■ Work instructions:
Would you return each record that follows word for word, without its pictures?

■ Provided entries:
• • • • • • •

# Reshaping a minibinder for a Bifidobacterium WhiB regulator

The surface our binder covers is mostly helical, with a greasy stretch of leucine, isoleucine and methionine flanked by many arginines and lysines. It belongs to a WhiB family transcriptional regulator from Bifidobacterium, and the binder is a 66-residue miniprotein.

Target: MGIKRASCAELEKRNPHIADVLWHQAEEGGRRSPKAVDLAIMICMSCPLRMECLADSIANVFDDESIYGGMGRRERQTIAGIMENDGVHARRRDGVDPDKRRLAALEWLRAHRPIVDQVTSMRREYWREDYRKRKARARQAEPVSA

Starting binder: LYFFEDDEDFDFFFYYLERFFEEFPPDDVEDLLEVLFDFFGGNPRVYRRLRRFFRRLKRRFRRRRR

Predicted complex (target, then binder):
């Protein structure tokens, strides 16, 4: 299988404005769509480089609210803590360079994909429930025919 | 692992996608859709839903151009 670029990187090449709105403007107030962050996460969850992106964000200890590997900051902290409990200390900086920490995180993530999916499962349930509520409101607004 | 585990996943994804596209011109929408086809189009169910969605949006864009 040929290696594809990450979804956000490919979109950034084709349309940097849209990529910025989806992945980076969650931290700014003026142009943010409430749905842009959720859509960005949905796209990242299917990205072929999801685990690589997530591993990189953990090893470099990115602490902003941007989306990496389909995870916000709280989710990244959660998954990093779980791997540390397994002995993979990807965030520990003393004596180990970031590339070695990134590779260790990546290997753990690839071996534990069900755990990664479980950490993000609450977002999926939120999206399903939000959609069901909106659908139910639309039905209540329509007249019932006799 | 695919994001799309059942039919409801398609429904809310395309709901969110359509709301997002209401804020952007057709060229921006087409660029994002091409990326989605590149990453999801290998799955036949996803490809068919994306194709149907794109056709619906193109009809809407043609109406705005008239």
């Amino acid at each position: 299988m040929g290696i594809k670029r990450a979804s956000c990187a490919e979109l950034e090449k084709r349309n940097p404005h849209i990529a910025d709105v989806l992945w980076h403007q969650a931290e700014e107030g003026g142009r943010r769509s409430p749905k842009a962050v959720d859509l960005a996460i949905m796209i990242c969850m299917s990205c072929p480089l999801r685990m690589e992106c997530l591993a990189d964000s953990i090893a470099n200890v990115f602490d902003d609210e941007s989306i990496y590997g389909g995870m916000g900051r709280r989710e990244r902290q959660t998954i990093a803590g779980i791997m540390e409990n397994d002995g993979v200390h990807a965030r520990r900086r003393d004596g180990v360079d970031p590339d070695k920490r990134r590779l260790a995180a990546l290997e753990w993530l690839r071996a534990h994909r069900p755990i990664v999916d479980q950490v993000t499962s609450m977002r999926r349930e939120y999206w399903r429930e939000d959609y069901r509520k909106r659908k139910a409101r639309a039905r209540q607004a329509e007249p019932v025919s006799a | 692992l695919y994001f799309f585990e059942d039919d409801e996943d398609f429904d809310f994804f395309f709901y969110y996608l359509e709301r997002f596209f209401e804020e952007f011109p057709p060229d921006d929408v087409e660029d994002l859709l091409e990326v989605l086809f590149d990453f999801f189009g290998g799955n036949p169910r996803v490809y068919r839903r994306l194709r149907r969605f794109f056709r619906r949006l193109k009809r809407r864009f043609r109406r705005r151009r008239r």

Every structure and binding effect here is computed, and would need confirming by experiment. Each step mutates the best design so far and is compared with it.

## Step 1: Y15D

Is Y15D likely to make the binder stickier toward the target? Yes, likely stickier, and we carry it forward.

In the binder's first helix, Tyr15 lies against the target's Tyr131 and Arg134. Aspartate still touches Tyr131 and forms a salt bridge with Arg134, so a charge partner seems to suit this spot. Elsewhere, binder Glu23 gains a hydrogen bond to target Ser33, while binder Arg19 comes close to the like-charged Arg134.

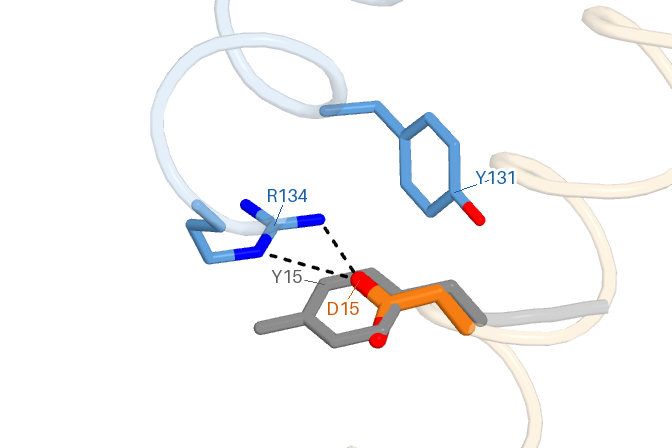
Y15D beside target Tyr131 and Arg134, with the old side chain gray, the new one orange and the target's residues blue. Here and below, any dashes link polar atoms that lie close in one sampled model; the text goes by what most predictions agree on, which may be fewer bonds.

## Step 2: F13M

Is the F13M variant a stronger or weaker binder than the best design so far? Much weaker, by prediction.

• • • • • • •

■ Response to the task:
# Reshaping a minibinder for a Bifidobacterium WhiB regulator

The surface our binder covers is mostly helical, with a greasy stretch of leucine, isoleucine and methionine flanked by many arginines and lysines. It belongs to a WhiB family transcriptional regulator from Bifidobacterium, and the binder is a 66-residue miniprotein.

Target: MGIKRASCAELEKRNPHIADVLWHQAEEGGRRSPKAVDLAIMICMSCPLRMECLADSIANVFDDESIYGGMGRRERQTIAGIMENDGVHARRRDGVDPDKRRLAALEWLRAHRPIVDQVTSMRREYWREDYRKRKARARQAEPVSA

Starting binder: LYFFEDDEDFDFFFYYLERFFEEFPPDDVEDLLEVLFDFFGGNPRVYRRLRRFFRRLKRRFRRRRR

Predicted complex (target, then binder):
């Protein structure tokens, strides 16, 4: 299988404005769509480089609210803590360079994909429930025919 | 692992996608859709839903151009 670029990187090449709105403007107030962050996460969850992106964000200890590997900051902290409990200390900086920490995180993530999916499962349930509520409101607004 | 585990996943994804596209011109929408086809189009169910969605949006864009 040929290696594809990450979804956000490919979109950034084709349309940097849209990529910025989806992945980076969650931290700014003026142009943010409430749905842009959720859509960005949905796209990242299917990205072929999801685990690589997530591993990189953990090893470099990115602490902003941007989306990496389909995870916000709280989710990244959660998954990093779980791997540390397994002995993979990807965030520990003393004596180990970031590339070695990134590779260790990546290997753990690839071996534990069900755990990664479980950490993000609450977002999926939120999206399903939000959609069901909106659908139910639309039905209540329509007249019932006799 | 695919994001799309059942039919409801398609429904809310395309709901969110359509709301997002209401804020952007057709060229921006087409660029994002091409990326989605590149990453999801290998799955036949996803490809068919994306194709149907794109056709619906193109009809809407043609109406705005008239």
């Amino acid at each position: 299988m040929g290696i594809k670029r990450a979804s956000c990187a490919e979109l950034e090449k084709r349309n940097p404005h849209i990529a910025d709105v989806l992945w980076h403007q969650a931290e700014e107030g003026g142009r943010r769509s409430p749905k842009a962050v959720d859509l960005a996460i949905m796209i990242c969850m299917s990205c072929p480089l999801r685990m690589e992106c997530l591993a990189d964000s953990i090893a470099n200890v990115f602490d902003d609210e941007s989306i990496y590997g389909g995870m916000g900051r709280r989710e990244r902290q959660t998954i990093a803590g779980i791997m540390e409990n397994d002995g993979v200390h990807a965030r520990r900086r003393d004596g180990v360079d970031p590339d070695k920490r990134r590779l260790a995180a990546l290997e753990w993530l690839r071996a534990h994909r069900p755990i990664v999916d479980q950490v993000t499962s609450m977002r999926r349930e939120y999206w399903r429930e939000d959609y069901r509520k909106r659908k139910a409101r639309a039905r209540q607004a329509e007249p019932v025919s006799a | 692992l695919y994001f799309f585990e059942d039919d409801e996943d398609f429904d809310f994804f395309f709901y969110y996608l359509e709301r997002f596209f209401e804020e952007f011109p057709p060229d921006d929408v087409e660029d994002l859709l091409e990326v989605l086809f590149d990453f999801f189009g290998g799955n036949p169910r996803v490809y068919r839903r994306l194709r149907r969605f794109f056709r619906r949006l193109k009809r809407r864009f043609r109406r705005r151009r008239r």

Every structure and binding effect here is computed, and would need confirming by experiment. Each step mutates the best design so far and is compared with it.

## Step 1: Y15D

Is Y15D likely to make the binder stickier toward the target? Yes, likely stickier, and we carry it forward.

In the binder's first helix, Tyr15 lies against the target's Tyr131 and Arg134. Aspartate still touches Tyr131 and forms a salt bridge with Arg134, so a charge partner seems to suit this spot. Elsewhere, binder Glu23 gains a hydrogen bond to target Ser33, while binder Arg19 comes close to the like-charged Arg134.

Y15D beside target Tyr131 and Arg134, with the old side chain gray, the new one orange and the target's residues blue. Here and below, any dashes link polar atoms that lie close in one sampled model; the text goes by what most predictions agree on, which may be fewer bonds.

## Step 2: F13M

Is the F13M variant a stronger or weaker binder than the best design so far? Much weaker, by prediction.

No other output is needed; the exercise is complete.